BEGIN INPUT FOR THIS TASK
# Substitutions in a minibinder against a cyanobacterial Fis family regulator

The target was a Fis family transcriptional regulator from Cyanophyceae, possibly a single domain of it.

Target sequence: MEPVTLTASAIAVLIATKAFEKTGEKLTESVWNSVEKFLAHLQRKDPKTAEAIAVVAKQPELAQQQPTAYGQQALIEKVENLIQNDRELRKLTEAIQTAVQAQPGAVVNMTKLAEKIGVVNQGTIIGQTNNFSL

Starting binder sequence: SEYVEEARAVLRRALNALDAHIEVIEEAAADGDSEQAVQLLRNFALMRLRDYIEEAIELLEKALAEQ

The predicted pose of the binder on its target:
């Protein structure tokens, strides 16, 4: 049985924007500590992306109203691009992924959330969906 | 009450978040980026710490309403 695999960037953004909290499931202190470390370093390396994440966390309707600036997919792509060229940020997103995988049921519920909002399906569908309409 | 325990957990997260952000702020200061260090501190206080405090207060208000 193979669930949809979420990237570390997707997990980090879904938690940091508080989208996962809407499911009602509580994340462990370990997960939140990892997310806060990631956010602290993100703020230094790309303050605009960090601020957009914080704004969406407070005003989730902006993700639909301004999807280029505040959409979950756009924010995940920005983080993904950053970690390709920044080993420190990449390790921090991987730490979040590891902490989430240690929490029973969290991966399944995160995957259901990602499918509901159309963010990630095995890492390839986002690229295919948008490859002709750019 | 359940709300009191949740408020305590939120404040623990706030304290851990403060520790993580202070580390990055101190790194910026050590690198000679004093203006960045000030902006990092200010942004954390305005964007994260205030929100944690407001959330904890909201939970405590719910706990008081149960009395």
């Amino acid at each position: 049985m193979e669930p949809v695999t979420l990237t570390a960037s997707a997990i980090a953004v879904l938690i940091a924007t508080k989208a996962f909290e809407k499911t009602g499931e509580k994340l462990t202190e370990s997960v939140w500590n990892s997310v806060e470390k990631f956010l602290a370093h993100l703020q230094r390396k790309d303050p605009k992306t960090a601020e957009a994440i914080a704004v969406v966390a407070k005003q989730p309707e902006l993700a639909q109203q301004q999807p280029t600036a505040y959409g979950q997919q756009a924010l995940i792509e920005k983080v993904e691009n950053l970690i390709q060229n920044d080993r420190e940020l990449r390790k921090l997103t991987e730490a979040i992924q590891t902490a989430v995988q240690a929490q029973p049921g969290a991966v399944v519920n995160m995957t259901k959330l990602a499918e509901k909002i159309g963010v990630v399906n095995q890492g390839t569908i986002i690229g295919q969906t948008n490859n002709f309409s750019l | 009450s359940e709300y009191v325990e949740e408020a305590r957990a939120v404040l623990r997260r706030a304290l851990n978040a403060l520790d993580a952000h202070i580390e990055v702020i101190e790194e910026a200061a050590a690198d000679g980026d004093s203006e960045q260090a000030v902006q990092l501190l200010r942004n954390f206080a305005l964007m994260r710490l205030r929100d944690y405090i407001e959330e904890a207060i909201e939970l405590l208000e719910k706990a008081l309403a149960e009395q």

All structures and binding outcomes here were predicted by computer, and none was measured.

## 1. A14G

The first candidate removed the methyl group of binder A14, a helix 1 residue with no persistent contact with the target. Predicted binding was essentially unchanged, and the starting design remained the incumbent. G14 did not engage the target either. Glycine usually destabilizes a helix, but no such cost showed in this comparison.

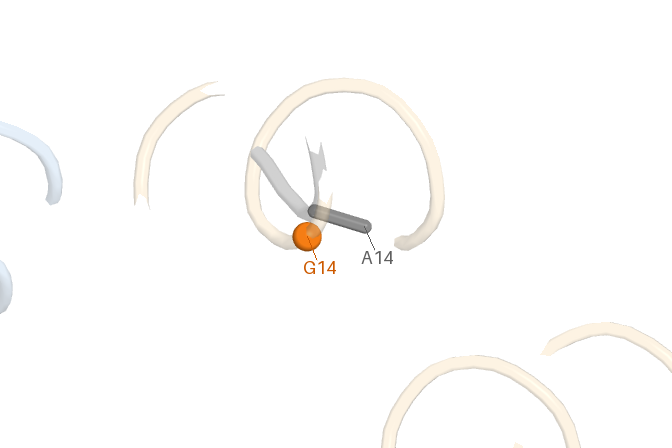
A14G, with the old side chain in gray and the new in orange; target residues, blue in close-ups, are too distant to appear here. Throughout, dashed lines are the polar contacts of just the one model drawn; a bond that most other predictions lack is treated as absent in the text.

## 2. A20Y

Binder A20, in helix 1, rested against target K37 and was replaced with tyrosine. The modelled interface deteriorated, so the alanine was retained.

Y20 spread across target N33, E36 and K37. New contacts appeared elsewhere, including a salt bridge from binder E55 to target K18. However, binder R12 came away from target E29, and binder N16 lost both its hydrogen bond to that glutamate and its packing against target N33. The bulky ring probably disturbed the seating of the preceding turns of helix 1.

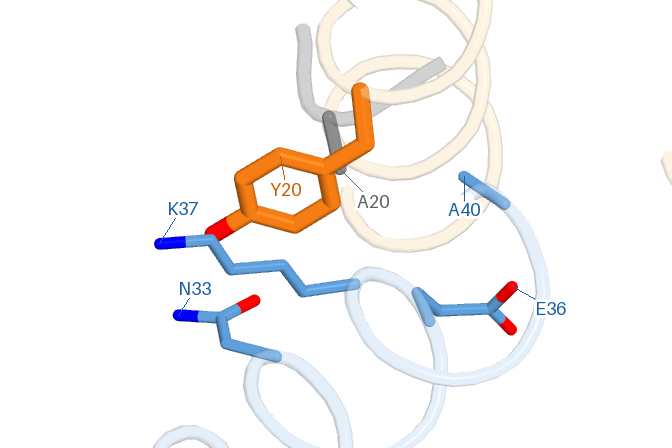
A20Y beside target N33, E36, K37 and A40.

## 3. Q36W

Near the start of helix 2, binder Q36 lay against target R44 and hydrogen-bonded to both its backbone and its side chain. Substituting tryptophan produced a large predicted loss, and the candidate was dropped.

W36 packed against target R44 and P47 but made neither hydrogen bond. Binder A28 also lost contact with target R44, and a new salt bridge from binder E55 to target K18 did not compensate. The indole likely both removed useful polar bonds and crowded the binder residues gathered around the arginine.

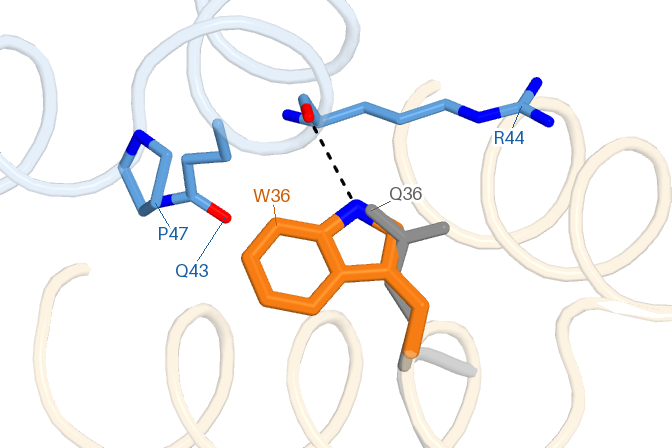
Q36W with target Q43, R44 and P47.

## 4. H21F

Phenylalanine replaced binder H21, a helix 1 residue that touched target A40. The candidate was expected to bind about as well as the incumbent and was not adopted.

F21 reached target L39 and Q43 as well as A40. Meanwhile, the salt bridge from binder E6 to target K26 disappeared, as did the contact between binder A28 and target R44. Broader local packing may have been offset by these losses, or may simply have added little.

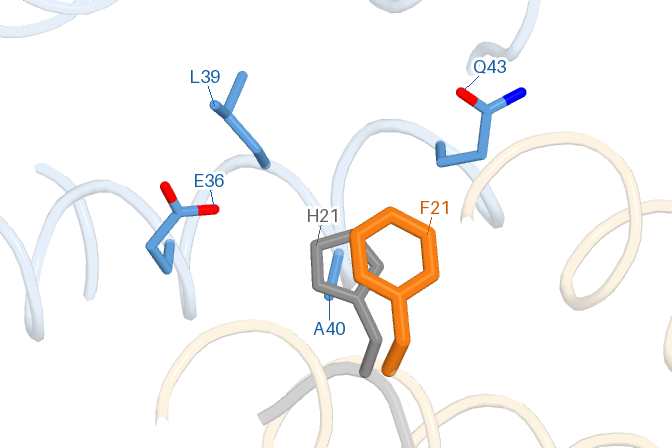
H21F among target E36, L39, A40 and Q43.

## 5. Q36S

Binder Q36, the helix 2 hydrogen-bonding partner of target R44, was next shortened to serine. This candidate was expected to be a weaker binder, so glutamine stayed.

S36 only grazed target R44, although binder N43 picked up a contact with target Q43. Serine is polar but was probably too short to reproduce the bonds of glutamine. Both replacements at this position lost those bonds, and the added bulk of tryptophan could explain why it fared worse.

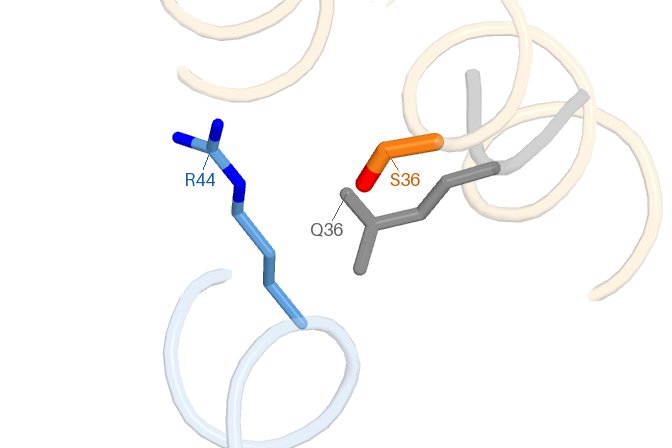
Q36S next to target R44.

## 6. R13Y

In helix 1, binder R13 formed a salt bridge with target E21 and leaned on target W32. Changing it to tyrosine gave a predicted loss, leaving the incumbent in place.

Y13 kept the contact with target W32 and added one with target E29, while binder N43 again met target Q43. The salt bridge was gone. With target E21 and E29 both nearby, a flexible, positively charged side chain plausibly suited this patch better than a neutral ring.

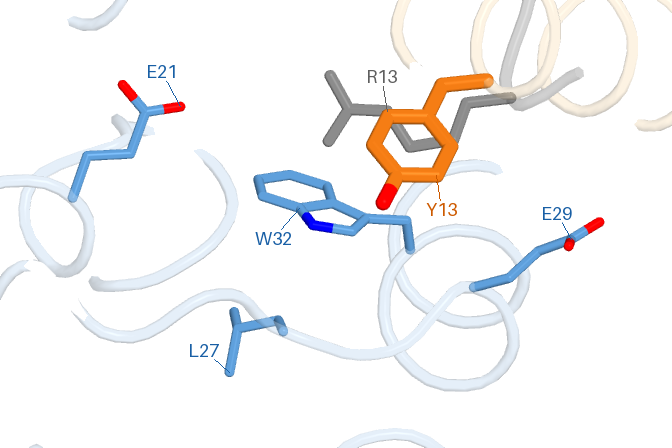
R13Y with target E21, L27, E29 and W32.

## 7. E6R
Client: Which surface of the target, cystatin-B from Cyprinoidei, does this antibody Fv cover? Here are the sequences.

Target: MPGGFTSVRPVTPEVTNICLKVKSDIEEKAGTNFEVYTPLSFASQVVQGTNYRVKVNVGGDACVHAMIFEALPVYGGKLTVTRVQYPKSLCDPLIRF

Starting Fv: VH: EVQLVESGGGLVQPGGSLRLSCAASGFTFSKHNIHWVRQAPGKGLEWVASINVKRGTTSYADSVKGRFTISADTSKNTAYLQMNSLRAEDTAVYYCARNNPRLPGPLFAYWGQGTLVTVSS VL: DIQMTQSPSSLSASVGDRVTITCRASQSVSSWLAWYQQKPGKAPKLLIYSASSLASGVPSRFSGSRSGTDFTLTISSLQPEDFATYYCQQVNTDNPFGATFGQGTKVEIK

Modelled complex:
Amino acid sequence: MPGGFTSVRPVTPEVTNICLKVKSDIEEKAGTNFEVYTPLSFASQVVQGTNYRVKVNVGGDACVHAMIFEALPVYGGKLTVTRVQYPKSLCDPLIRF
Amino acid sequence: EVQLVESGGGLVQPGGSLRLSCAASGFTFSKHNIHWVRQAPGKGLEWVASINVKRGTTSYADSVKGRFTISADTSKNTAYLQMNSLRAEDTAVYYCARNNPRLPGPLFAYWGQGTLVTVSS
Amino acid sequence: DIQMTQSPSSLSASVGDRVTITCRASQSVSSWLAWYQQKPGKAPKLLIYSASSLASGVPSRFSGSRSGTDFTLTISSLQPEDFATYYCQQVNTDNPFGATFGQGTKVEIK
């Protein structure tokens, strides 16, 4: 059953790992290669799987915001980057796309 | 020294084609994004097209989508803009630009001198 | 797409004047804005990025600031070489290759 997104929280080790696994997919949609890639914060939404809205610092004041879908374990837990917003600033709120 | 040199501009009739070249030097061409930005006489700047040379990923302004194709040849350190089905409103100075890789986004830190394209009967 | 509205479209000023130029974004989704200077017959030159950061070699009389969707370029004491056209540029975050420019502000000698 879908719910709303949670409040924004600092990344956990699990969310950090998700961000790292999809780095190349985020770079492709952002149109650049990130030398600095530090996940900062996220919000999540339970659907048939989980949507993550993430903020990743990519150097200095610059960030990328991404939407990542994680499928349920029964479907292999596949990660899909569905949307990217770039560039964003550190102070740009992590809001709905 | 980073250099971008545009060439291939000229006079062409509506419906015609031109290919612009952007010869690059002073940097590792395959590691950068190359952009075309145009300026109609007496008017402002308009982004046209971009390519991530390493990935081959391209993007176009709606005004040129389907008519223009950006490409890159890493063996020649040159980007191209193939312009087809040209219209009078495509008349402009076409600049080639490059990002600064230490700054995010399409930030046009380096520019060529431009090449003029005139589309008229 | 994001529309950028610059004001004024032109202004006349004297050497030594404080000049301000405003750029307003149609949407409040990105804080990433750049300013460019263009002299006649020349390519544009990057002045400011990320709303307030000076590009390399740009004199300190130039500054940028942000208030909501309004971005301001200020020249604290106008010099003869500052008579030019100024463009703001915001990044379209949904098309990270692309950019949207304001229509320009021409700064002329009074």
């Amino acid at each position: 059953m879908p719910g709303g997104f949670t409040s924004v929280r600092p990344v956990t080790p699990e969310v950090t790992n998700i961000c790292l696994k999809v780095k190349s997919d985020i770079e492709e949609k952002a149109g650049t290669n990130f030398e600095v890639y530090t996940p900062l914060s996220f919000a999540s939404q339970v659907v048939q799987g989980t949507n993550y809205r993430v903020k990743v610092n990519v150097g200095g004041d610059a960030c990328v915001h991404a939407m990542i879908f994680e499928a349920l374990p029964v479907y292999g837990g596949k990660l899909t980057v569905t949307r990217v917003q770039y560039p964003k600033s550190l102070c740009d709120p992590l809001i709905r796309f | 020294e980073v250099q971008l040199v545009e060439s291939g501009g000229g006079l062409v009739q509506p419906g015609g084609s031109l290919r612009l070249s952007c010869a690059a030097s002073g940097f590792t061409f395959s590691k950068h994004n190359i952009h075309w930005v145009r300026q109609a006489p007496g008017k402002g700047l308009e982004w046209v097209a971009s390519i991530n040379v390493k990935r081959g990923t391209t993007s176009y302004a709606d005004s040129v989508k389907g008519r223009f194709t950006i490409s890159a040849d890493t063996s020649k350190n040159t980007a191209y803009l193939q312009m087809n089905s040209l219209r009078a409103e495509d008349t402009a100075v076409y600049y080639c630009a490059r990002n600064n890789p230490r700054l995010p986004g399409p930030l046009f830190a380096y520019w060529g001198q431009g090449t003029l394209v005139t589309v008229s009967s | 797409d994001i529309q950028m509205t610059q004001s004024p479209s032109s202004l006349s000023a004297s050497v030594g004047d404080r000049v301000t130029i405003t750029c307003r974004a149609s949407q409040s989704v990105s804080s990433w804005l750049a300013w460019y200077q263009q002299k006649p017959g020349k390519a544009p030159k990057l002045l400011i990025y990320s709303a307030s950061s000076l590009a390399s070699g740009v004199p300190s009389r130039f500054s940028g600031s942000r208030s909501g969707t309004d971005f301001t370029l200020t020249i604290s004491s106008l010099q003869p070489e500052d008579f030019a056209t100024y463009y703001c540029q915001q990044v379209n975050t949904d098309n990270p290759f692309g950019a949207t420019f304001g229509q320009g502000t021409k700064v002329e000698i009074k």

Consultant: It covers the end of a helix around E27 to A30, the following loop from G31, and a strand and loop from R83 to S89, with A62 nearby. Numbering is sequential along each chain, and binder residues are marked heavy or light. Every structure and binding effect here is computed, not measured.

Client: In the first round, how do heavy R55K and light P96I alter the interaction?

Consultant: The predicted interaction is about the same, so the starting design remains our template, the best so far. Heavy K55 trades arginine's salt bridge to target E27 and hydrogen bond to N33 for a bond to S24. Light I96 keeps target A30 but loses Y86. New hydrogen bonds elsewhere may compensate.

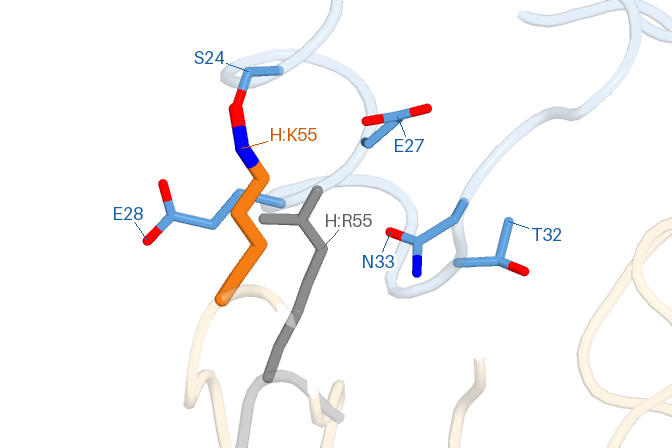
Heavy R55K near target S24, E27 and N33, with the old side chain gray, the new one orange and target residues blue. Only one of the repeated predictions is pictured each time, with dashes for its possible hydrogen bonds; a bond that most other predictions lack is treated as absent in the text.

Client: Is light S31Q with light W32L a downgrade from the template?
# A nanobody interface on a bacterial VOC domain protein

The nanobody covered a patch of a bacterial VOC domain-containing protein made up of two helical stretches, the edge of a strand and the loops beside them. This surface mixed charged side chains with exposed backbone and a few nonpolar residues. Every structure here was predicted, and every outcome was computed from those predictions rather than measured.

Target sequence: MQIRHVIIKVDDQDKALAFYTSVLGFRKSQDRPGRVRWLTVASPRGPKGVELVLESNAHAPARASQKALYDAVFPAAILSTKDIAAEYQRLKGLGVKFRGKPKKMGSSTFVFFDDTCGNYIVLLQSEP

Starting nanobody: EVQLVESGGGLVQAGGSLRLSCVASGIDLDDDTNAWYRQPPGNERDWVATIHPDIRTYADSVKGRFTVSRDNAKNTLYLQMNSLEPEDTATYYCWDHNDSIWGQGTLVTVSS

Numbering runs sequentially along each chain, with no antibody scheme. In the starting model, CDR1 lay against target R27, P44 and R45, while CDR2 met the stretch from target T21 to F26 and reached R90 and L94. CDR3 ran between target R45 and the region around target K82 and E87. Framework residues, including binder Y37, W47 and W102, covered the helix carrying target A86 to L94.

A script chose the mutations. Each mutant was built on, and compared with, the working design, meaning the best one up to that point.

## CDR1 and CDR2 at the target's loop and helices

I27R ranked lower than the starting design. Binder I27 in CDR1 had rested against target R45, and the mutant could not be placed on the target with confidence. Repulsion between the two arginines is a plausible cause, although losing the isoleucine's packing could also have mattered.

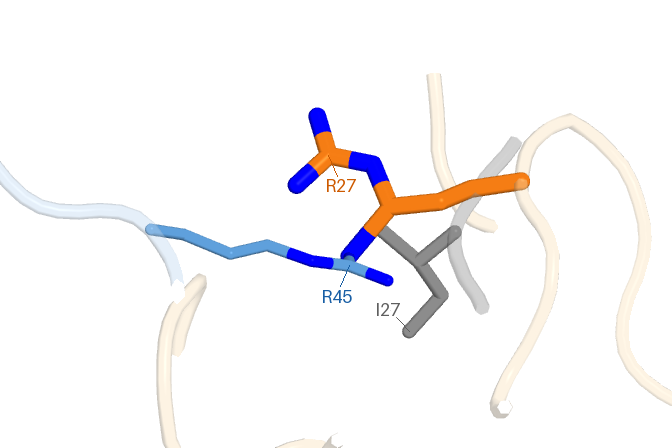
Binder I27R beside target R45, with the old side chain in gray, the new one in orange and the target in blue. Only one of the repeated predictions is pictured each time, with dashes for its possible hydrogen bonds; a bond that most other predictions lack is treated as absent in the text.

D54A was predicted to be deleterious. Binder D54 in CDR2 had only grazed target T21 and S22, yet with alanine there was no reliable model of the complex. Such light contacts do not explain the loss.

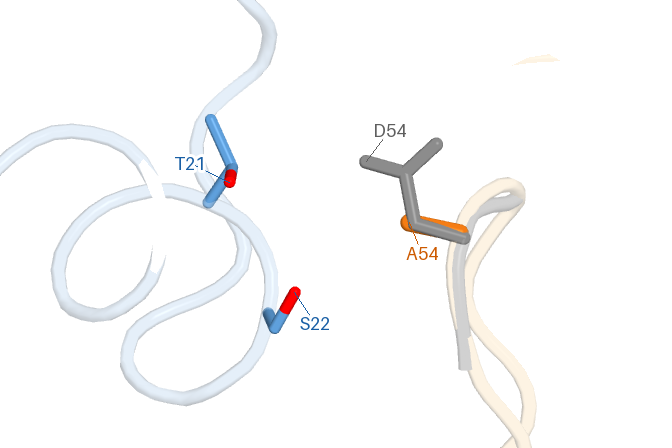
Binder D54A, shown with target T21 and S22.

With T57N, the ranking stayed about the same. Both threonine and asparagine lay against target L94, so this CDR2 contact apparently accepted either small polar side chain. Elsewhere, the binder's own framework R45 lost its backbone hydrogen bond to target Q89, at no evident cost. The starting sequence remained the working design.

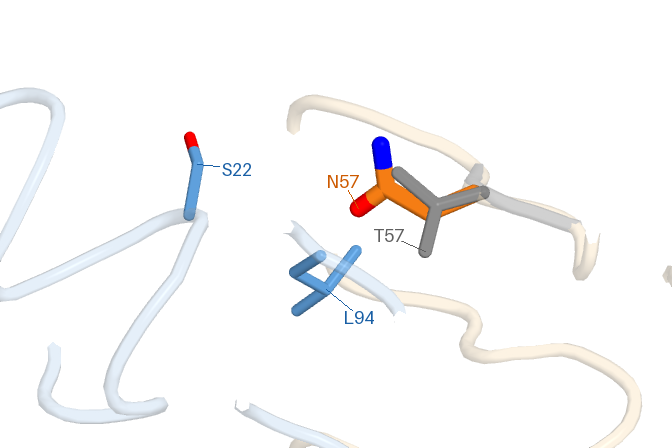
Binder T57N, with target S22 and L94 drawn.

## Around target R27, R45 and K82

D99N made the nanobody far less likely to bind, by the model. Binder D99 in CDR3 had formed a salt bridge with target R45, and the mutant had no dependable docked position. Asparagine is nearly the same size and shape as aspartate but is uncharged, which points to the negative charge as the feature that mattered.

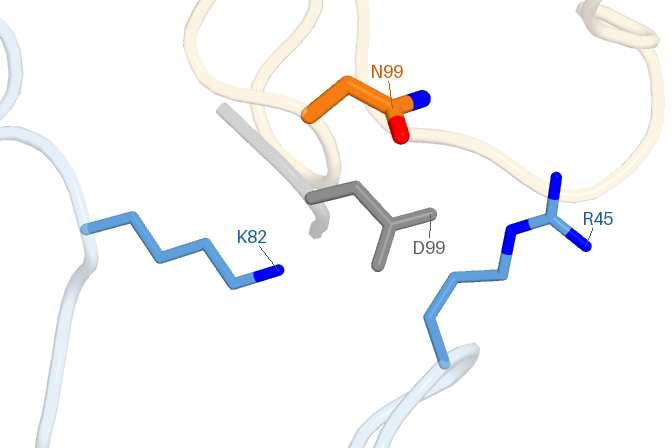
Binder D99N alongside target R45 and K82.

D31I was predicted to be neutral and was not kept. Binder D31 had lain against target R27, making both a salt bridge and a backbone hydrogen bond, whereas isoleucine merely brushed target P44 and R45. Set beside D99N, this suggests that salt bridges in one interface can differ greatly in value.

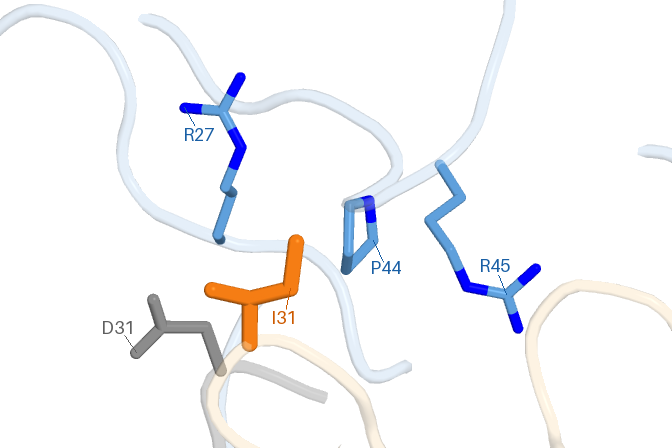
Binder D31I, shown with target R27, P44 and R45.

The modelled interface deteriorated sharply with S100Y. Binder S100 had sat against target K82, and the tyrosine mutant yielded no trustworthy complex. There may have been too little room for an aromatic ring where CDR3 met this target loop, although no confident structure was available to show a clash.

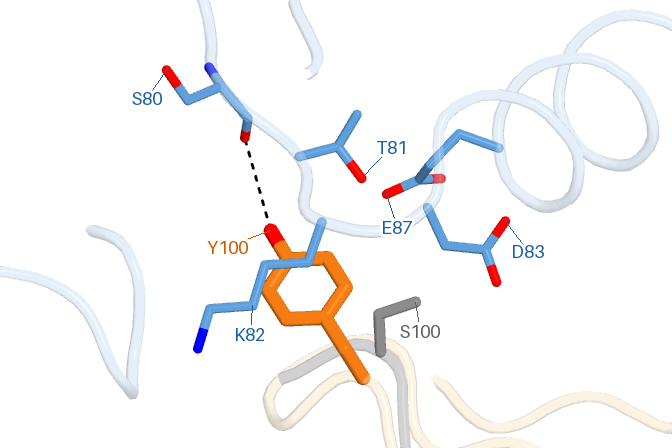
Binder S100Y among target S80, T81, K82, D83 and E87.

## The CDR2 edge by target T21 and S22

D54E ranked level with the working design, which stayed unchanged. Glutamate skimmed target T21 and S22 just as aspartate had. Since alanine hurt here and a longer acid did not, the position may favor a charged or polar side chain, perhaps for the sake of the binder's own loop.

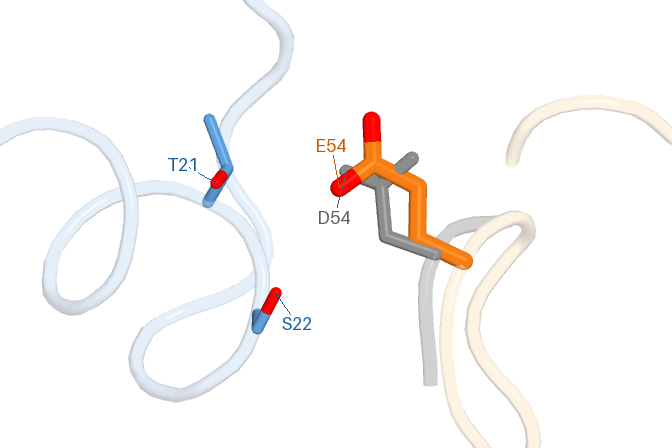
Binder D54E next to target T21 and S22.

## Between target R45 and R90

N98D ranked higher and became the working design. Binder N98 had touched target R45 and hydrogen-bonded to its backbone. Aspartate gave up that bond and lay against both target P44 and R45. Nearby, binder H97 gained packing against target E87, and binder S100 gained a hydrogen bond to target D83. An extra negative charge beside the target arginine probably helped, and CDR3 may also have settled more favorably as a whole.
END INPUT FOR THIS TASK
YOUR OBJECTIVE
Looking at the data above, write out exactly the lines that start at the one containing "Client: In the" and end at the one containing "Consultant: The predicted"; include both and nothing beyond.

OUTPUT OF THE EXERCISE
Client: In the first round, how do heavy R55K and light P96I alter the interaction?

Consultant: The predicted interaction is about the same, so the starting design remains our template, the best so far. Heavy K55 trades arginine's salt bridge to target E27 and hydrogen bond to N33 for a bond to S24. Light I96 keeps target A30 but loses Y86. New hydrogen bonds elsewhere may compensate.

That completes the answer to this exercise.